■ PROBLEM TO WORK ON
From the line containing "Leu58Tyr beside target Lys98 and His117." through the last line of the data, return those lines exactly as written and nothing more.

■ RECORDS SHOWN
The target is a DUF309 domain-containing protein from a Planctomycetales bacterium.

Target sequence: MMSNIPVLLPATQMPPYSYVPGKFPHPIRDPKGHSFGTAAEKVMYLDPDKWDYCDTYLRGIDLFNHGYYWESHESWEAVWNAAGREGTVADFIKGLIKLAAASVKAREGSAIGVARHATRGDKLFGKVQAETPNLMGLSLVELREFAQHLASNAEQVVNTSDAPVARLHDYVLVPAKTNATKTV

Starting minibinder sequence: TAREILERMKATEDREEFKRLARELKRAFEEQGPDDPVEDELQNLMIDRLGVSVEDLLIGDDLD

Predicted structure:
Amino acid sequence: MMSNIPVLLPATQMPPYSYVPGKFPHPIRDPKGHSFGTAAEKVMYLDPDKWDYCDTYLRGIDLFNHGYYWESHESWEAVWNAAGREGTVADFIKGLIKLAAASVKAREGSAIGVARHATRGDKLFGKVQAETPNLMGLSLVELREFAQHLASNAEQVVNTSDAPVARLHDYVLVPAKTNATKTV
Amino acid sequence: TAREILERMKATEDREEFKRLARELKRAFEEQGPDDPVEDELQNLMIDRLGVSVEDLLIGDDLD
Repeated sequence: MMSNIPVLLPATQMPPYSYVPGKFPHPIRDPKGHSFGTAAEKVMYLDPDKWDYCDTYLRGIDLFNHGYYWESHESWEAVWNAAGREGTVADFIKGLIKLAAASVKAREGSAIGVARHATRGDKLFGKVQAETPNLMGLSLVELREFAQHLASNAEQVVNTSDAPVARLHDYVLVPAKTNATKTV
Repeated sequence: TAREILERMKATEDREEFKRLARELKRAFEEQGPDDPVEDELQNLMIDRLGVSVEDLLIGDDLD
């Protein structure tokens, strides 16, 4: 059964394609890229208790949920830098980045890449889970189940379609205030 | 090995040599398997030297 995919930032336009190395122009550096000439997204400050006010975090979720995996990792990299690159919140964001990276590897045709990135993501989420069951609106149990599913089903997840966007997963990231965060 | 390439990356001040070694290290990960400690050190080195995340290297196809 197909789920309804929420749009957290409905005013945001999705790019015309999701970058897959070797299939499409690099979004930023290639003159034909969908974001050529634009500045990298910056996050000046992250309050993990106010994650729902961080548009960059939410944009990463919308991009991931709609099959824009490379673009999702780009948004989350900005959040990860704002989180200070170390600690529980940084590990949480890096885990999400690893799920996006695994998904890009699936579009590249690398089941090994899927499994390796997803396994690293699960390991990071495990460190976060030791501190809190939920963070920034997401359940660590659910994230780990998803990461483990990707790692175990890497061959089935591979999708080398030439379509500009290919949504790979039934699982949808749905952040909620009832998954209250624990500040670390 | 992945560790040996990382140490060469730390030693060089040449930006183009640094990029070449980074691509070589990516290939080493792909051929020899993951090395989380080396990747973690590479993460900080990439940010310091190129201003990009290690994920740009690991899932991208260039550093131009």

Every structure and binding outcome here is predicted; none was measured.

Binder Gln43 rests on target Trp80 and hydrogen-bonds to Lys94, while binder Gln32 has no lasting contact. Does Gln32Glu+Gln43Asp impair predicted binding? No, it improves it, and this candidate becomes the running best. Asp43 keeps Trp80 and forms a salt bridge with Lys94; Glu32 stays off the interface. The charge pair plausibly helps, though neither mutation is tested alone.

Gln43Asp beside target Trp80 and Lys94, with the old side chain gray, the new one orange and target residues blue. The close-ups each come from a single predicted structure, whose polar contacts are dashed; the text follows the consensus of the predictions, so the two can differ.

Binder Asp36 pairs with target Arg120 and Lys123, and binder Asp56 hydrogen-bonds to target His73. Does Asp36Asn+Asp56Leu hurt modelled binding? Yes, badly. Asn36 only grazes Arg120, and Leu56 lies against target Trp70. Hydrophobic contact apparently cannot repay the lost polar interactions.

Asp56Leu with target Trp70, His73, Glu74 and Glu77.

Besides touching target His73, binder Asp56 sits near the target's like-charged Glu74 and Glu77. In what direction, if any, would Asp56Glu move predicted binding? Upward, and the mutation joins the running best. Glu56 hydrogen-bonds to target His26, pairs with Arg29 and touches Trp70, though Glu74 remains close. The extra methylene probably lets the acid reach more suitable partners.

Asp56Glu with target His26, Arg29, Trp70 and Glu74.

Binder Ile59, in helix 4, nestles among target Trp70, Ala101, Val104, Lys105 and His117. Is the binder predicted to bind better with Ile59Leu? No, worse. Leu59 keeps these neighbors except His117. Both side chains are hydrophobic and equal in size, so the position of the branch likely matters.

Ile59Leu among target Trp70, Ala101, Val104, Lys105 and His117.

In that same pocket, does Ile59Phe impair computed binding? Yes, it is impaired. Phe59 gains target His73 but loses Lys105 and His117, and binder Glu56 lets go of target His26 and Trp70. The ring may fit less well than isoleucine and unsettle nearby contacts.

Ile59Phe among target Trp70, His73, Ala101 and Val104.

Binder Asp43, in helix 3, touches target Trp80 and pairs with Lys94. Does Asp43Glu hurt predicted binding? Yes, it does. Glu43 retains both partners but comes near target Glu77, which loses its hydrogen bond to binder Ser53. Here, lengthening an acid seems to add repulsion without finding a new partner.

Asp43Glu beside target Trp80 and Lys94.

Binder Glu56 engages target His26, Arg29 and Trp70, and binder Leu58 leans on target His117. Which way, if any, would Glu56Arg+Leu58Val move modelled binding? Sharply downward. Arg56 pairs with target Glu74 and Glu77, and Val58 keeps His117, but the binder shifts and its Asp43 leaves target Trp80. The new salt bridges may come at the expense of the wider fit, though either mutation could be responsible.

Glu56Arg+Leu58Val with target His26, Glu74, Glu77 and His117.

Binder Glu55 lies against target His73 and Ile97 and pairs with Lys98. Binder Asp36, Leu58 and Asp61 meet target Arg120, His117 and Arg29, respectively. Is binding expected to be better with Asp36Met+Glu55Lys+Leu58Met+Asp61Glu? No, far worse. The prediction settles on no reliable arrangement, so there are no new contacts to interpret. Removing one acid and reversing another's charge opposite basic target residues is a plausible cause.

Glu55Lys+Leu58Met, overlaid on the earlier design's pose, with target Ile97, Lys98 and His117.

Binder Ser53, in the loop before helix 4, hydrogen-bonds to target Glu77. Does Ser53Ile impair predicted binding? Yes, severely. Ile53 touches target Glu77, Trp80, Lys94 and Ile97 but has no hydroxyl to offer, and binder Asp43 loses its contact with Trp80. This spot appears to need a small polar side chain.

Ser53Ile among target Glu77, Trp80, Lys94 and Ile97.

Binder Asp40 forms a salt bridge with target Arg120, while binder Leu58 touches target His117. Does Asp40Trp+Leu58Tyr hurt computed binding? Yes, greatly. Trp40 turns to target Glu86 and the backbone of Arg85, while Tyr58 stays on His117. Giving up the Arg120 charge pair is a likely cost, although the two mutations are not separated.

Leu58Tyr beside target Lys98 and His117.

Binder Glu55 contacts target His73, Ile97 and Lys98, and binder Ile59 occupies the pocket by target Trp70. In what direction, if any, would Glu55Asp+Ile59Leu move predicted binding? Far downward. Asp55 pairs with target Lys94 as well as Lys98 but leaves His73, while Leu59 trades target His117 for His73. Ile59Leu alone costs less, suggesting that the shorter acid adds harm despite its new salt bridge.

■ EXERCISE SOLUTION
Leu58Tyr beside target Lys98 and His117.

Binder Glu55 contacts target His73, Ile97 and Lys98, and binder Ile59 occupies the pocket by target Trp70. In what direction, if any, would Glu55Asp+Ile59Leu move predicted binding? Far downward. Asp55 pairs with target Lys94 as well as Lys98 but leaves His73, while Leu59 trades target His117 for His73. Ile59Leu alone costs less, suggesting that the shorter acid adds harm despite its new salt bridge.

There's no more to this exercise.